# [TASK ITEM]
Only certain lines below are wanted: those starting at the line containing "## Around Phe77" and ending at the line containing "Round one puts", both included, each retyped exactly.

(Dataset items)

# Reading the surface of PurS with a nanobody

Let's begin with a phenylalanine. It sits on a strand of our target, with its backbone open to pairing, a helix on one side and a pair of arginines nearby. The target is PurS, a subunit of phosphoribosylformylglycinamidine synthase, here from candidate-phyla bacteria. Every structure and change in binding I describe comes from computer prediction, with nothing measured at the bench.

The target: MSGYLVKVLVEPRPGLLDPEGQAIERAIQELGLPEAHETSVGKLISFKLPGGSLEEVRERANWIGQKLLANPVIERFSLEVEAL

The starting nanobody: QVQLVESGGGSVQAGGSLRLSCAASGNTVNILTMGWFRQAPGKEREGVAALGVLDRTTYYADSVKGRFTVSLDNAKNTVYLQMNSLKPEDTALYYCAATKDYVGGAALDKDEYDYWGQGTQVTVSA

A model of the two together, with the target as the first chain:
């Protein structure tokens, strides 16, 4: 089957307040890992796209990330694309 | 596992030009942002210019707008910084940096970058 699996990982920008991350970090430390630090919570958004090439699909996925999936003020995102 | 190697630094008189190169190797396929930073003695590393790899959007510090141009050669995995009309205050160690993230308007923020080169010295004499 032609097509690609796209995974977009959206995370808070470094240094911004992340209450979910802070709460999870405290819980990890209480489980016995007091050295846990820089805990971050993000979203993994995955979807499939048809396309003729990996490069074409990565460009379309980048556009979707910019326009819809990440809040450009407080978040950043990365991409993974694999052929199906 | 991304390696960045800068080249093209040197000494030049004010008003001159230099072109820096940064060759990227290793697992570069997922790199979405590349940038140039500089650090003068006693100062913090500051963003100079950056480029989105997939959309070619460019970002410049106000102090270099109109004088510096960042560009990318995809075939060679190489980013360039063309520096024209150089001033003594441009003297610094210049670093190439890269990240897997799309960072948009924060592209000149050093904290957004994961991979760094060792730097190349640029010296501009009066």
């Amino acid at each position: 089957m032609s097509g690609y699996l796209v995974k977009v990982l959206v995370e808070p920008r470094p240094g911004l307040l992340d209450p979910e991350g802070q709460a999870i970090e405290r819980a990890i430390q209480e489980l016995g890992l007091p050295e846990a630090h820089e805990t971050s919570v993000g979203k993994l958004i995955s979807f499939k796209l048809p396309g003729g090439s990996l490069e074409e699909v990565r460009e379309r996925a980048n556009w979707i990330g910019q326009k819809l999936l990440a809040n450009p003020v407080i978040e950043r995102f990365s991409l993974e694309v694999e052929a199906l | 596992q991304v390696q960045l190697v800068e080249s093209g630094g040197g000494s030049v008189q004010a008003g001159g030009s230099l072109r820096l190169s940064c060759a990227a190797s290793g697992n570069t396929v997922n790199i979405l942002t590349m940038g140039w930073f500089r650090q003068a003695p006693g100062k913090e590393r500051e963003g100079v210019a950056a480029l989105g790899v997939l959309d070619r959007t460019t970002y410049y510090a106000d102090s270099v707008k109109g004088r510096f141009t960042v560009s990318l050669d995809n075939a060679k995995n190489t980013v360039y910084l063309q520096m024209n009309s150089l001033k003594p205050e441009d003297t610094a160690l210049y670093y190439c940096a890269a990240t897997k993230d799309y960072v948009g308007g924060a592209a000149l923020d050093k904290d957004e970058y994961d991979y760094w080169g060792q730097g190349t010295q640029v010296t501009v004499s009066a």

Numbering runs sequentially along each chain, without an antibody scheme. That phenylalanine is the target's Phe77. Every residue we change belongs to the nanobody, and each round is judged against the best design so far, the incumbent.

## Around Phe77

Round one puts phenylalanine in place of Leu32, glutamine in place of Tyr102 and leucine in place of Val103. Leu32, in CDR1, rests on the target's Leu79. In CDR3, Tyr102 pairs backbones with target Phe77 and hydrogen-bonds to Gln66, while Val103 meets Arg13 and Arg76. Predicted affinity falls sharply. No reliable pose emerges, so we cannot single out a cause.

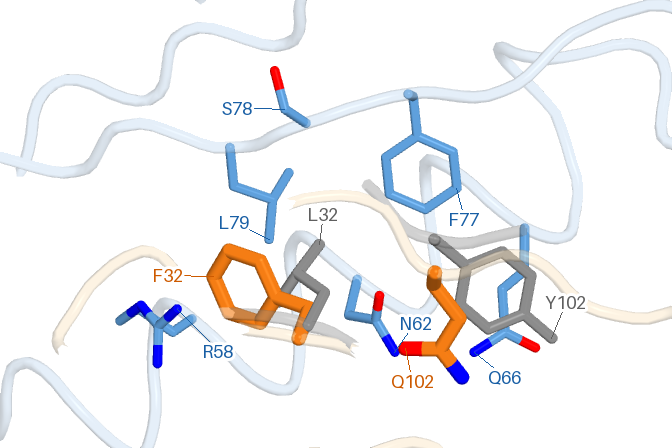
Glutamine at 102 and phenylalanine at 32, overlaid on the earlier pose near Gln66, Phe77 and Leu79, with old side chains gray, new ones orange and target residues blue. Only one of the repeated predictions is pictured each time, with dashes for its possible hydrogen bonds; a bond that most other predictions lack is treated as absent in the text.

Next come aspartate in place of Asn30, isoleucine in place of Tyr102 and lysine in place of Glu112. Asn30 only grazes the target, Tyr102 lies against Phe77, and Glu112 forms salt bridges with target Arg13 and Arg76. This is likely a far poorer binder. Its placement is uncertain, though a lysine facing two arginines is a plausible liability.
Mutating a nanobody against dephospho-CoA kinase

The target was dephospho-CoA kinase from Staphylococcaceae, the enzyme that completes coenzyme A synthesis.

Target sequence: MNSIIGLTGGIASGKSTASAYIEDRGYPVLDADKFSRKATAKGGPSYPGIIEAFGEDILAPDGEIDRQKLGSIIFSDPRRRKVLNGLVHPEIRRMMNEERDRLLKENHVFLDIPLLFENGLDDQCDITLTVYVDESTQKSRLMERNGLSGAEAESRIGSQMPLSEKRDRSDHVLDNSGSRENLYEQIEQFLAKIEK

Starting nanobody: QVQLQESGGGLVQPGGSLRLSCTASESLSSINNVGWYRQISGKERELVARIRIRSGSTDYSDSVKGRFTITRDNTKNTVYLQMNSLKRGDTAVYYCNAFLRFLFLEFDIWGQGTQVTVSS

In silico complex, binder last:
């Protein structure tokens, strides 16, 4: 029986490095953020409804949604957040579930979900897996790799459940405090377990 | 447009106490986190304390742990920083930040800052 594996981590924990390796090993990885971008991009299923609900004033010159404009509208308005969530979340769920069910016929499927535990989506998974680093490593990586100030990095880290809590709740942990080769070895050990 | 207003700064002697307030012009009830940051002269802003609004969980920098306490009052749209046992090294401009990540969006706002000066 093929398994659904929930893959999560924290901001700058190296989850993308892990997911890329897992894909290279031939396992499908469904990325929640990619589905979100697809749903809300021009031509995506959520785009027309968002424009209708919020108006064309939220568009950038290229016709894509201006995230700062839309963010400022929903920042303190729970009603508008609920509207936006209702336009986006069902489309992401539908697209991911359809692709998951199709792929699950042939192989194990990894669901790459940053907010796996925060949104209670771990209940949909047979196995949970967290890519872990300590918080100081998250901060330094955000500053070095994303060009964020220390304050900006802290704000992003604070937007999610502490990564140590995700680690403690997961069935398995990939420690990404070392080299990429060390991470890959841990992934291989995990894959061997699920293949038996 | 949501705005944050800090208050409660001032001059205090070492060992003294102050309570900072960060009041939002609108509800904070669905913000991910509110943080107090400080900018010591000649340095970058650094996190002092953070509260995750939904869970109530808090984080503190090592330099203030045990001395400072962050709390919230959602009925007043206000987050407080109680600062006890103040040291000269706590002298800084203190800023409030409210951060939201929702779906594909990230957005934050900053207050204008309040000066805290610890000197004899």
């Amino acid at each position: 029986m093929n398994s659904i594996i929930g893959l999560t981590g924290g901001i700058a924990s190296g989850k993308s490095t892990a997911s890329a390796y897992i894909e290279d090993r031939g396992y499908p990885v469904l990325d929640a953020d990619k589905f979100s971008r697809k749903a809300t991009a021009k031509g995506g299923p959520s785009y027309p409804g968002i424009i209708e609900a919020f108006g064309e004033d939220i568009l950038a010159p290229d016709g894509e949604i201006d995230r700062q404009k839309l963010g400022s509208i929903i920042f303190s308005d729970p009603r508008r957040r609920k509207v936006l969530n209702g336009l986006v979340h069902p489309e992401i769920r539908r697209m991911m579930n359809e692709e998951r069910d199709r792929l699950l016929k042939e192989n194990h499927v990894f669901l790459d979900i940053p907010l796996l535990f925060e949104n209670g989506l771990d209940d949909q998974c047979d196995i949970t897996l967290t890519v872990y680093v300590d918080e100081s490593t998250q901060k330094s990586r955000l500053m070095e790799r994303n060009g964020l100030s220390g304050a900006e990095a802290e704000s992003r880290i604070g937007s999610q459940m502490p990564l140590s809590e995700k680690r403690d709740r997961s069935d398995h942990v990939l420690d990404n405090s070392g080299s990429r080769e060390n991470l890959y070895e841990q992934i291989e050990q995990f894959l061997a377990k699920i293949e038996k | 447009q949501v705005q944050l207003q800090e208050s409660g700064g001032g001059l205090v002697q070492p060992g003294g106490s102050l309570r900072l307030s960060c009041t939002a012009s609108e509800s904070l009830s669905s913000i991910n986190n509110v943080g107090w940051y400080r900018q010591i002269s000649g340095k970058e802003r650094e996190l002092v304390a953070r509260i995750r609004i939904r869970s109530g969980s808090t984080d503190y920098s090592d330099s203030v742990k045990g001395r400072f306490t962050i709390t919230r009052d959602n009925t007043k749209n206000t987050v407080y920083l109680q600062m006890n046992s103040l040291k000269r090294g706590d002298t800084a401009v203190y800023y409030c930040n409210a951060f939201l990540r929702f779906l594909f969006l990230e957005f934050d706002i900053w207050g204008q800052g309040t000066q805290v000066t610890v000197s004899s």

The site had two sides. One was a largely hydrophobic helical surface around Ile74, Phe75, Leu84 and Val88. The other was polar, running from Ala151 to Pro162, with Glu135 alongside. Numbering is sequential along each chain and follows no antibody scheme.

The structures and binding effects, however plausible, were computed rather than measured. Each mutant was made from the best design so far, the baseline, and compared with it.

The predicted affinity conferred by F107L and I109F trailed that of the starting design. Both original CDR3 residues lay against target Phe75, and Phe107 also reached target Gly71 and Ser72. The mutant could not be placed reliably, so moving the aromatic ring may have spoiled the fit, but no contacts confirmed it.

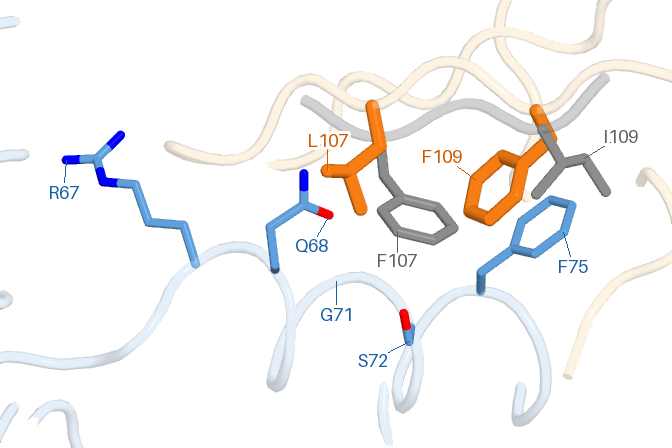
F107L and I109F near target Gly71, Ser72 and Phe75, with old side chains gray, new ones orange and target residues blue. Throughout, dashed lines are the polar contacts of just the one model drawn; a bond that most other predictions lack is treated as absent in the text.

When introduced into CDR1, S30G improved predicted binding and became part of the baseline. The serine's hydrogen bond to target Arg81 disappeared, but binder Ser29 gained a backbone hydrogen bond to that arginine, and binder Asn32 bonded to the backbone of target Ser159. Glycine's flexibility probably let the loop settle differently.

# [RESPONSE BELOW]
## Around Phe77

Round one puts phenylalanine in place of Leu32, glutamine in place of Tyr102 and leucine in place of Val103. Leu32, in CDR1, rests on the target's Leu79. In CDR3, Tyr102 pairs backbones with target Phe77 and hydrogen-bonds to Gln66, while Val103 meets Arg13 and Arg76. Predicted affinity falls sharply. No reliable pose emerges, so we cannot single out a cause.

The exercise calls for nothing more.